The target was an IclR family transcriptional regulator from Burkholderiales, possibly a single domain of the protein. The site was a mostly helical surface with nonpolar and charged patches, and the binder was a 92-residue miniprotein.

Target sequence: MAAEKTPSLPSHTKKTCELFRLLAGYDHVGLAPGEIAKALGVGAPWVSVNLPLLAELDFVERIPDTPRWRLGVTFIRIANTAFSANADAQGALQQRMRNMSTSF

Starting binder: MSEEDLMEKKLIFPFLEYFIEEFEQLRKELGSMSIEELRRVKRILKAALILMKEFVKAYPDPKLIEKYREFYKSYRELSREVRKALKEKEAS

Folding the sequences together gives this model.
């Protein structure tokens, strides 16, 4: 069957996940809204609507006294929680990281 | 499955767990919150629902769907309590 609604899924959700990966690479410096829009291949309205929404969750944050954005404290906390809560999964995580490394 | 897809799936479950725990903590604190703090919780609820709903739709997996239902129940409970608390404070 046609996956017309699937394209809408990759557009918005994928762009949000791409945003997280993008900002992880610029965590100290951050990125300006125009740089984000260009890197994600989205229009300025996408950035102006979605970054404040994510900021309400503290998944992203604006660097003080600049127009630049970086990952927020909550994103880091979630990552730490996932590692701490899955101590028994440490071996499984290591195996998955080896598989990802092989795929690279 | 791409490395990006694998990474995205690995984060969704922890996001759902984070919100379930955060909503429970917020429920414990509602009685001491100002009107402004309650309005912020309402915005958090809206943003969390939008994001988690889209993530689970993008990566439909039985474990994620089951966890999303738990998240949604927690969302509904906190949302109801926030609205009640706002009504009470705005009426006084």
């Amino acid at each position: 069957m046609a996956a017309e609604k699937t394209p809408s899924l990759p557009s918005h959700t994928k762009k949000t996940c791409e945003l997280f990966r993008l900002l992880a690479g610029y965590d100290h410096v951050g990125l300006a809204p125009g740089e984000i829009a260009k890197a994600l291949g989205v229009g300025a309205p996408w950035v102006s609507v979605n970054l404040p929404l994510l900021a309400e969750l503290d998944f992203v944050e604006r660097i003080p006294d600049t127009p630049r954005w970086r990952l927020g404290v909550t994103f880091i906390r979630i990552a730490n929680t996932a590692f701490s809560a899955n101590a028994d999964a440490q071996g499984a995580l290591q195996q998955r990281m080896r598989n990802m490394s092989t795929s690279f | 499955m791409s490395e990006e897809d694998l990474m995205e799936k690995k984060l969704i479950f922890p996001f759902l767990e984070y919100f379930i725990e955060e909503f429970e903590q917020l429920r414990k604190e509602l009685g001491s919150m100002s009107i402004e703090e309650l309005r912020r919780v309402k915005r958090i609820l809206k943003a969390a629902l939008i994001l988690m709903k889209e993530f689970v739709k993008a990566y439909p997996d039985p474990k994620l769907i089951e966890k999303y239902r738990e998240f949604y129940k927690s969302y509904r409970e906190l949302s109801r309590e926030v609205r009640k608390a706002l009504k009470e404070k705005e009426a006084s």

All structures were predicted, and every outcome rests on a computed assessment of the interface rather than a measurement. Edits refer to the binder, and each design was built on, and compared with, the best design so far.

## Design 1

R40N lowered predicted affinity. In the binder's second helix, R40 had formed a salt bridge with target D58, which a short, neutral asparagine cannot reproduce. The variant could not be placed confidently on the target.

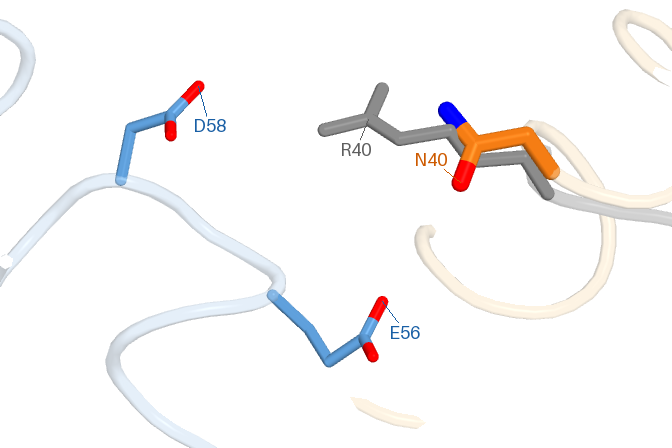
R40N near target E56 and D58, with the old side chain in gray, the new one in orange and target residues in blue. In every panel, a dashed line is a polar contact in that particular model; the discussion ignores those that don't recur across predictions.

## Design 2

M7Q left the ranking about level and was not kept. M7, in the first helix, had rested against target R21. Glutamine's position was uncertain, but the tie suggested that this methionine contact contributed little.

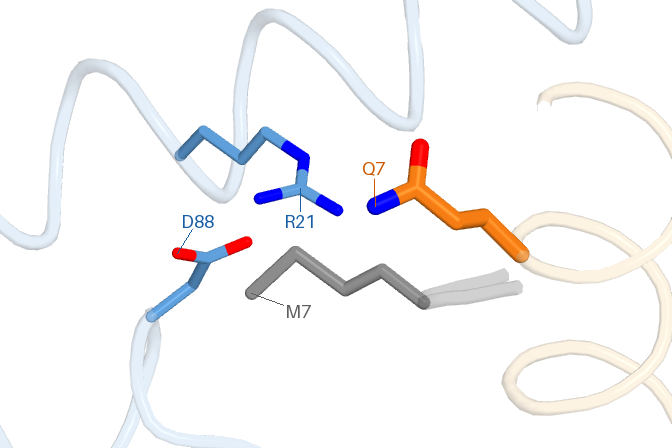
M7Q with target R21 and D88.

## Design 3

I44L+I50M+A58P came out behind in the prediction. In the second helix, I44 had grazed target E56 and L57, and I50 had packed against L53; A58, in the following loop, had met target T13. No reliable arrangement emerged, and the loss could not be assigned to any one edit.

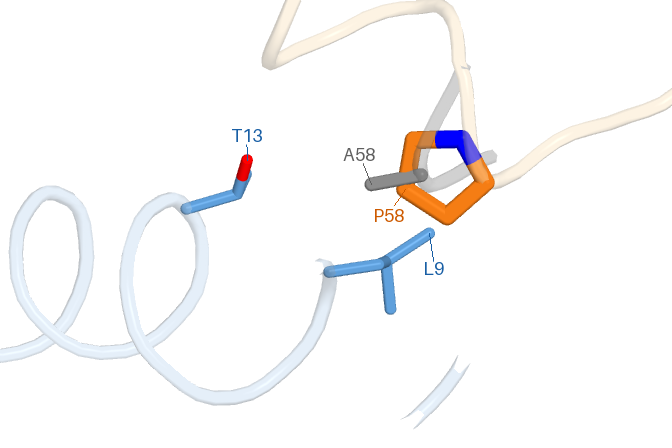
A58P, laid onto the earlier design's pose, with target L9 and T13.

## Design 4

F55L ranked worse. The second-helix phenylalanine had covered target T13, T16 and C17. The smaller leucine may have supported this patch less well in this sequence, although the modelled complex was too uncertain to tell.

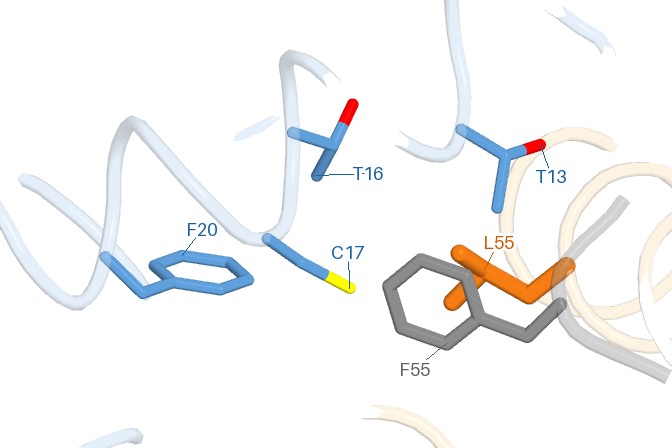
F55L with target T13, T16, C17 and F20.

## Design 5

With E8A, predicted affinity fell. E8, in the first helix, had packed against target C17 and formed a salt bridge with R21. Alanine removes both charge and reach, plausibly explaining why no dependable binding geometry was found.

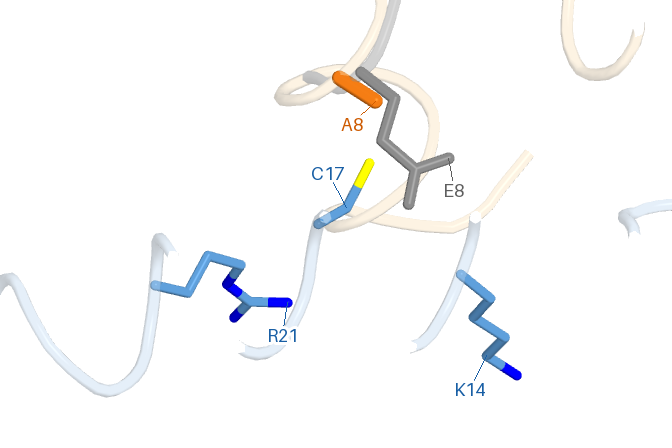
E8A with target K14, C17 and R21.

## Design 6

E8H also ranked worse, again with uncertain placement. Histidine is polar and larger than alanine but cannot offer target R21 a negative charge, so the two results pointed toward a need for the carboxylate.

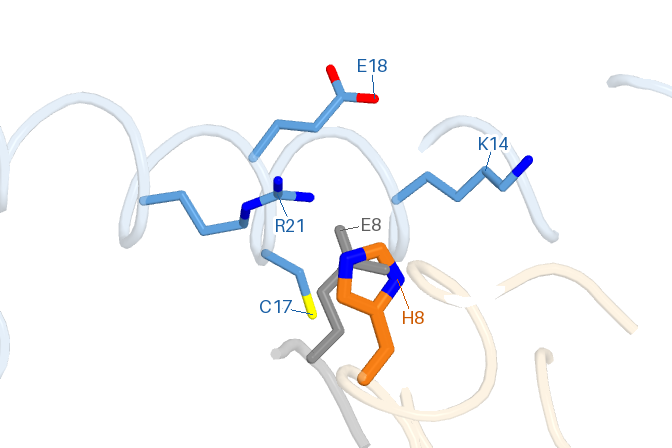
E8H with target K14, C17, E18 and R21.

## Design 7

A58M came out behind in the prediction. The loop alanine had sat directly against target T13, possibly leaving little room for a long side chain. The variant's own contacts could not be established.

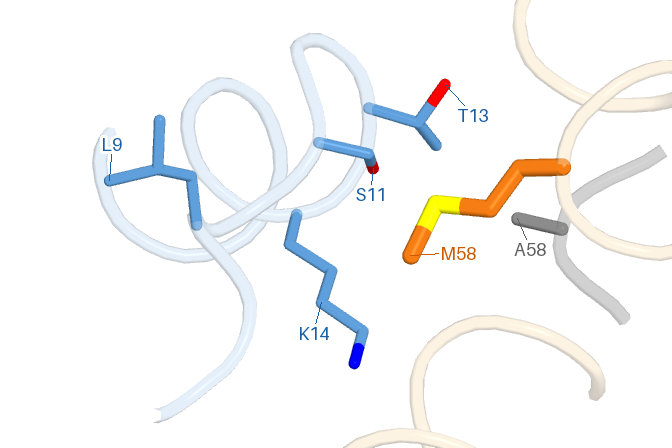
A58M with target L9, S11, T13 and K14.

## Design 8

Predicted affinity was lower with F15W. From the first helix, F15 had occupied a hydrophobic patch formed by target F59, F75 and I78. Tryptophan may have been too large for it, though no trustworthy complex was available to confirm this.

============================================================

> [What the exercise asks]
What lines above contain the word "that"? Return each such line.

> [Response to the task]
R40N near target E56 and D58, with the old side chain in gray, the new one in orange and target residues in blue. In every panel, a dashed line is a polar contact in that particular model; the discussion ignores those that don't recur across predictions.
M7Q left the ranking about level and was not kept. M7, in the first helix, had rested against target R21. Glutamine's position was uncertain, but the tie suggested that this methionine contact contributed little.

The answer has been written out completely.